(Data excerpts)
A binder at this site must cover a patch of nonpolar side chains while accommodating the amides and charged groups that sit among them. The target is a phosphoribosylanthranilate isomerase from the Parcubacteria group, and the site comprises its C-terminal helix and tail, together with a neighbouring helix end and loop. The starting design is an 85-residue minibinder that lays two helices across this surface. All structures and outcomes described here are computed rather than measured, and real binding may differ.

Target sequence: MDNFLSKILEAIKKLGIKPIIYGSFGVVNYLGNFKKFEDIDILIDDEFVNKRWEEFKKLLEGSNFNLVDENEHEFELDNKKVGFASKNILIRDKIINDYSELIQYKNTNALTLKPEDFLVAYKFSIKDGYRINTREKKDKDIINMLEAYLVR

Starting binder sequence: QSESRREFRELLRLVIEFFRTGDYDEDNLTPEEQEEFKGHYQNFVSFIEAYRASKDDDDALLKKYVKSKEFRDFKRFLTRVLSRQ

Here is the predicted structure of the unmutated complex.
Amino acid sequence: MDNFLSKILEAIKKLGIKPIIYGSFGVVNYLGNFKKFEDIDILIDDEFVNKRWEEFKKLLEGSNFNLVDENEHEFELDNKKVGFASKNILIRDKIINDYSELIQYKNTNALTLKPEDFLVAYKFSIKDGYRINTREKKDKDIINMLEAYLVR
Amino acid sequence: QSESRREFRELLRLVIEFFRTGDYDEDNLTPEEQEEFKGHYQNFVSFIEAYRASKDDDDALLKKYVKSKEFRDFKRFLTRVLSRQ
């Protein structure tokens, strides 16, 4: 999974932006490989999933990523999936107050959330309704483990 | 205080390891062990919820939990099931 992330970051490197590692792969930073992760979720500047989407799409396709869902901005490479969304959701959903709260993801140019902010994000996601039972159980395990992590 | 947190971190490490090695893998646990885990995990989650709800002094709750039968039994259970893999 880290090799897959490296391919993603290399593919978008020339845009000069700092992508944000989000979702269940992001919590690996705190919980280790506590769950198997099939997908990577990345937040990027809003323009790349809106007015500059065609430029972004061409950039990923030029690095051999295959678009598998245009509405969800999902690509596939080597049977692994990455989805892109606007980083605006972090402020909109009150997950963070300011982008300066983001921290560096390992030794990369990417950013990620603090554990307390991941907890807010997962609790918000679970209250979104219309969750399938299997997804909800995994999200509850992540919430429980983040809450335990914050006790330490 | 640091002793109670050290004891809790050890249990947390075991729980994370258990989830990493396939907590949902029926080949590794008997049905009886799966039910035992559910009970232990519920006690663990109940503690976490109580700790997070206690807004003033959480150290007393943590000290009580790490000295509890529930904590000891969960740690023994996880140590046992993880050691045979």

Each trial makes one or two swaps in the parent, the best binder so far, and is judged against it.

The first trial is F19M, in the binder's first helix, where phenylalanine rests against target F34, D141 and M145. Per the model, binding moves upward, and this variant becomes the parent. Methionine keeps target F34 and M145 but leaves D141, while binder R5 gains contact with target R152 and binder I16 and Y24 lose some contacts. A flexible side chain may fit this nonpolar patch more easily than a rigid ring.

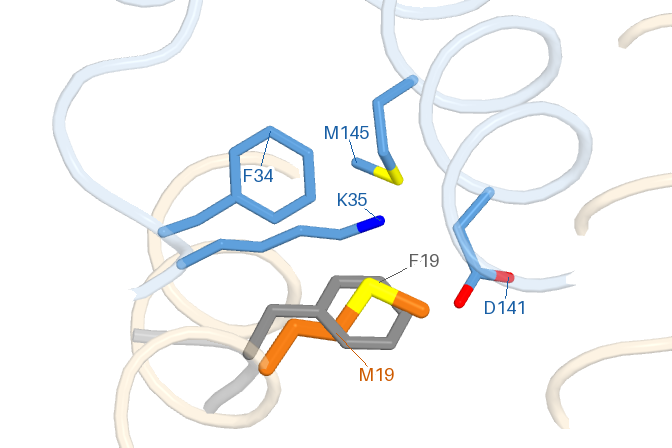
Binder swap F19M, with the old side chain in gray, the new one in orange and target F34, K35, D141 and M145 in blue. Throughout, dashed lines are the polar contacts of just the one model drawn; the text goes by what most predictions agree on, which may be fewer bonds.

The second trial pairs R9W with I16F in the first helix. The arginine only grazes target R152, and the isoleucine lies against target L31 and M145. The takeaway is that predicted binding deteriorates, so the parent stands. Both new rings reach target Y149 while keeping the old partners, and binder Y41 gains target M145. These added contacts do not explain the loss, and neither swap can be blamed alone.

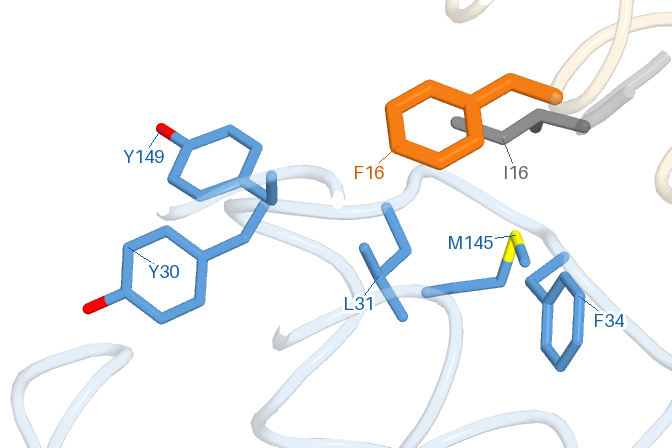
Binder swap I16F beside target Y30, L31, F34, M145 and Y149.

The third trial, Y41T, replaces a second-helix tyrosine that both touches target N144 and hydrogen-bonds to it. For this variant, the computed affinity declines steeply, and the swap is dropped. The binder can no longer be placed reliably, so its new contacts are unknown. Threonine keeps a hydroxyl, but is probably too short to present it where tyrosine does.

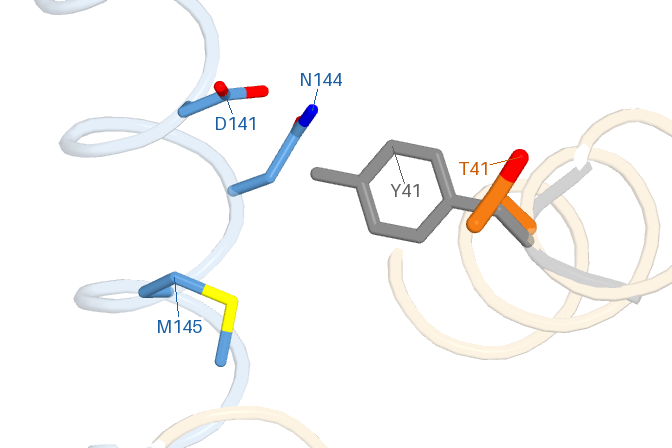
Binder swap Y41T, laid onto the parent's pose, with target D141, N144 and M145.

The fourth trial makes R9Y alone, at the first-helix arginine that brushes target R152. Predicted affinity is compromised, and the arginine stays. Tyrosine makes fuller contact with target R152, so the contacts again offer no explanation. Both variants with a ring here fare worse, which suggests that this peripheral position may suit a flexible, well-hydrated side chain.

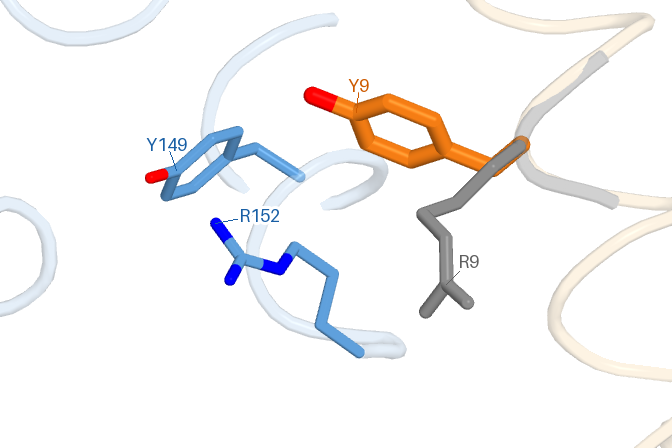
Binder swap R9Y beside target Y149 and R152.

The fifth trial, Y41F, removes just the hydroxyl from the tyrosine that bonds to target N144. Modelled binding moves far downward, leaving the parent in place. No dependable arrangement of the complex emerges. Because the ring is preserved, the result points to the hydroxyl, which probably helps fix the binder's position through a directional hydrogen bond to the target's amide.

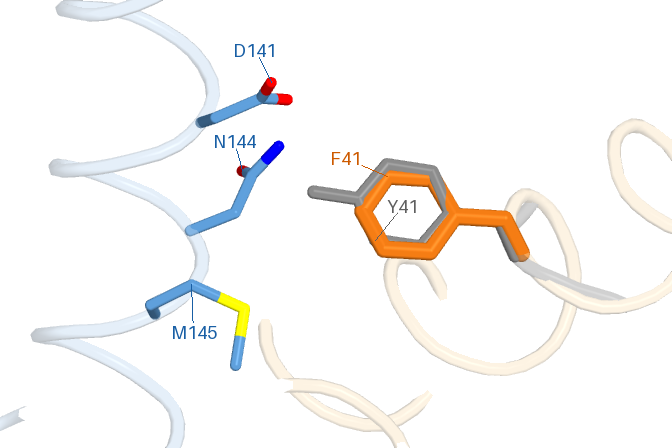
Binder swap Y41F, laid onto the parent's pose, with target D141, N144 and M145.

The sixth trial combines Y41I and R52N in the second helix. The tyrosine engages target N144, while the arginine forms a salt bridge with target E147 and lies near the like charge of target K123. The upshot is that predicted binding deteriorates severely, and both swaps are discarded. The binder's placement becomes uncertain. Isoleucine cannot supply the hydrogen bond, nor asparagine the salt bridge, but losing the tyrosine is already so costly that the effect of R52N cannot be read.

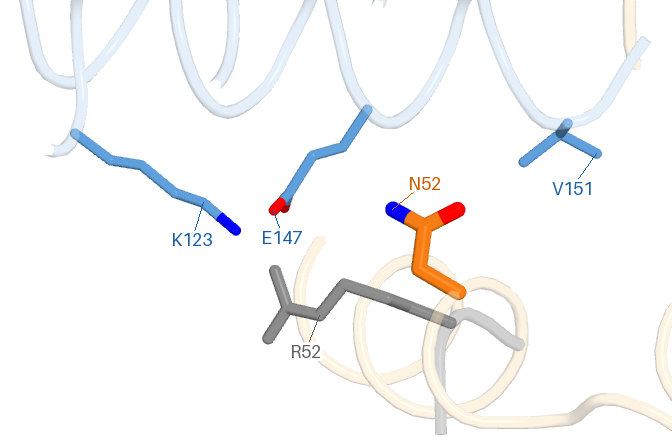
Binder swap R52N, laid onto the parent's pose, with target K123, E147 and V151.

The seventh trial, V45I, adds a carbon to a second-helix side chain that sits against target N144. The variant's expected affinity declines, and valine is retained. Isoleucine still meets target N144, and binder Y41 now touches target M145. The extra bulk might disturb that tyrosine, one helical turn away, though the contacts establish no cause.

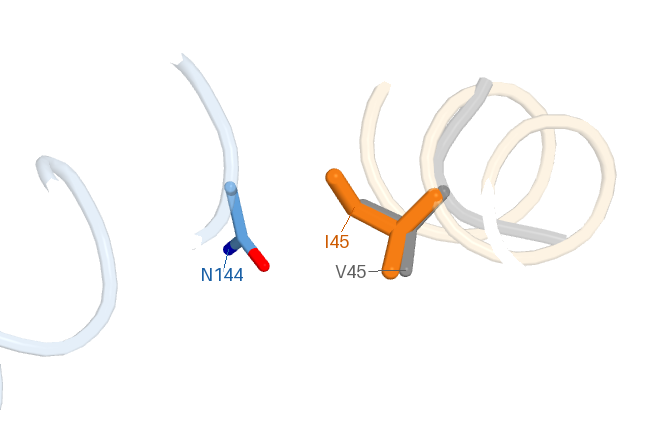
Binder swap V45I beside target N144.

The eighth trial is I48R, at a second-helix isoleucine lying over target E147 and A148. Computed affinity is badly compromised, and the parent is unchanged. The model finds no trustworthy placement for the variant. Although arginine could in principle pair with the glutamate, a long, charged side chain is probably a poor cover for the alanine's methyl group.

▶ **TASK REQUIREMENTS**:
A word-for-word copy of all the records above is required, with the pictures left out.

▶ **COMPLETED TASK**:
A binder at this site must cover a patch of nonpolar side chains while accommodating the amides and charged groups that sit among them. The target is a phosphoribosylanthranilate isomerase from the Parcubacteria group, and the site comprises its C-terminal helix and tail, together with a neighbouring helix end and loop. The starting design is an 85-residue minibinder that lays two helices across this surface. All structures and outcomes described here are computed rather than measured, and real binding may differ.

Target sequence: MDNFLSKILEAIKKLGIKPIIYGSFGVVNYLGNFKKFEDIDILIDDEFVNKRWEEFKKLLEGSNFNLVDENEHEFELDNKKVGFASKNILIRDKIINDYSELIQYKNTNALTLKPEDFLVAYKFSIKDGYRINTREKKDKDIINMLEAYLVR

Starting binder sequence: QSESRREFRELLRLVIEFFRTGDYDEDNLTPEEQEEFKGHYQNFVSFIEAYRASKDDDDALLKKYVKSKEFRDFKRFLTRVLSRQ

Here is the predicted structure of the unmutated complex.
Amino acid sequence: MDNFLSKILEAIKKLGIKPIIYGSFGVVNYLGNFKKFEDIDILIDDEFVNKRWEEFKKLLEGSNFNLVDENEHEFELDNKKVGFASKNILIRDKIINDYSELIQYKNTNALTLKPEDFLVAYKFSIKDGYRINTREKKDKDIINMLEAYLVR
Amino acid sequence: QSESRREFRELLRLVIEFFRTGDYDEDNLTPEEQEEFKGHYQNFVSFIEAYRASKDDDDALLKKYVKSKEFRDFKRFLTRVLSRQ
């Protein structure tokens, strides 16, 4: 999974932006490989999933990523999936107050959330309704483990 | 205080390891062990919820939990099931 992330970051490197590692792969930073992760979720500047989407799409396709869902901005490479969304959701959903709260993801140019902010994000996601039972159980395990992590 | 947190971190490490090695893998646990885990995990989650709800002094709750039968039994259970893999 880290090799897959490296391919993603290399593919978008020339845009000069700092992508944000989000979702269940992001919590690996705190919980280790506590769950198997099939997908990577990345937040990027809003323009790349809106007015500059065609430029972004061409950039990923030029690095051999295959678009598998245009509405969800999902690509596939080597049977692994990455989805892109606007980083605006972090402020909109009150997950963070300011982008300066983001921290560096390992030794990369990417950013990620603090554990307390991941907890807010997962609790918000679970209250979104219309969750399938299997997804909800995994999200509850992540919430429980983040809450335990914050006790330490 | 640091002793109670050290004891809790050890249990947390075991729980994370258990989830990493396939907590949902029926080949590794008997049905009886799966039910035992559910009970232990519920006690663990109940503690976490109580700790997070206690807004003033959480150290007393943590000290009580790490000295509890529930904590000891969960740690023994996880140590046992993880050691045979």

Each trial makes one or two swaps in the parent, the best binder so far, and is judged against it.

The first trial is F19M, in the binder's first helix, where phenylalanine rests against target F34, D141 and M145. Per the model, binding moves upward, and this variant becomes the parent. Methionine keeps target F34 and M145 but leaves D141, while binder R5 gains contact with target R152 and binder I16 and Y24 lose some contacts. A flexible side chain may fit this nonpolar patch more easily than a rigid ring.

Binder swap F19M, with the old side chain in gray, the new one in orange and target F34, K35, D141 and M145 in blue. Throughout, dashed lines are the polar contacts of just the one model drawn; the text goes by what most predictions agree on, which may be fewer bonds.

The second trial pairs R9W with I16F in the first helix. The arginine only grazes target R152, and the isoleucine lies against target L31 and M145. The takeaway is that predicted binding deteriorates, so the parent stands. Both new rings reach target Y149 while keeping the old partners, and binder Y41 gains target M145. These added contacts do not explain the loss, and neither swap can be blamed alone.

Binder swap I16F beside target Y30, L31, F34, M145 and Y149.

The third trial, Y41T, replaces a second-helix tyrosine that both touches target N144 and hydrogen-bonds to it. For this variant, the computed affinity declines steeply, and the swap is dropped. The binder can no longer be placed reliably, so its new contacts are unknown. Threonine keeps a hydroxyl, but is probably too short to present it where tyrosine does.

Binder swap Y41T, laid onto the parent's pose, with target D141, N144 and M145.

The fourth trial makes R9Y alone, at the first-helix arginine that brushes target R152. Predicted affinity is compromised, and the arginine stays. Tyrosine makes fuller contact with target R152, so the contacts again offer no explanation. Both variants with a ring here fare worse, which suggests that this peripheral position may suit a flexible, well-hydrated side chain.

Binder swap R9Y beside target Y149 and R152.

The fifth trial, Y41F, removes just the hydroxyl from the tyrosine that bonds to target N144. Modelled binding moves far downward, leaving the parent in place. No dependable arrangement of the complex emerges. Because the ring is preserved, the result points to the hydroxyl, which probably helps fix the binder's position through a directional hydrogen bond to the target's amide.

Binder swap Y41F, laid onto the parent's pose, with target D141, N144 and M145.

The sixth trial combines Y41I and R52N in the second helix. The tyrosine engages target N144, while the arginine forms a salt bridge with target E147 and lies near the like charge of target K123. The upshot is that predicted binding deteriorates severely, and both swaps are discarded. The binder's placement becomes uncertain. Isoleucine cannot supply the hydrogen bond, nor asparagine the salt bridge, but losing the tyrosine is already so costly that the effect of R52N cannot be read.

Binder swap R52N, laid onto the parent's pose, with target K123, E147 and V151.

The seventh trial, V45I, adds a carbon to a second-helix side chain that sits against target N144. The variant's expected affinity declines, and valine is retained. Isoleucine still meets target N144, and binder Y41 now touches target M145. The extra bulk might disturb that tyrosine, one helical turn away, though the contacts establish no cause.

Binder swap V45I beside target N144.

The eighth trial is I48R, at a second-helix isoleucine lying over target E147 and A148. Computed affinity is badly compromised, and the parent is unchanged. The model finds no trustworthy placement for the variant. Although arginine could in principle pair with the glutamate, a long, charged side chain is probably a poor cover for the alanine's methyl group.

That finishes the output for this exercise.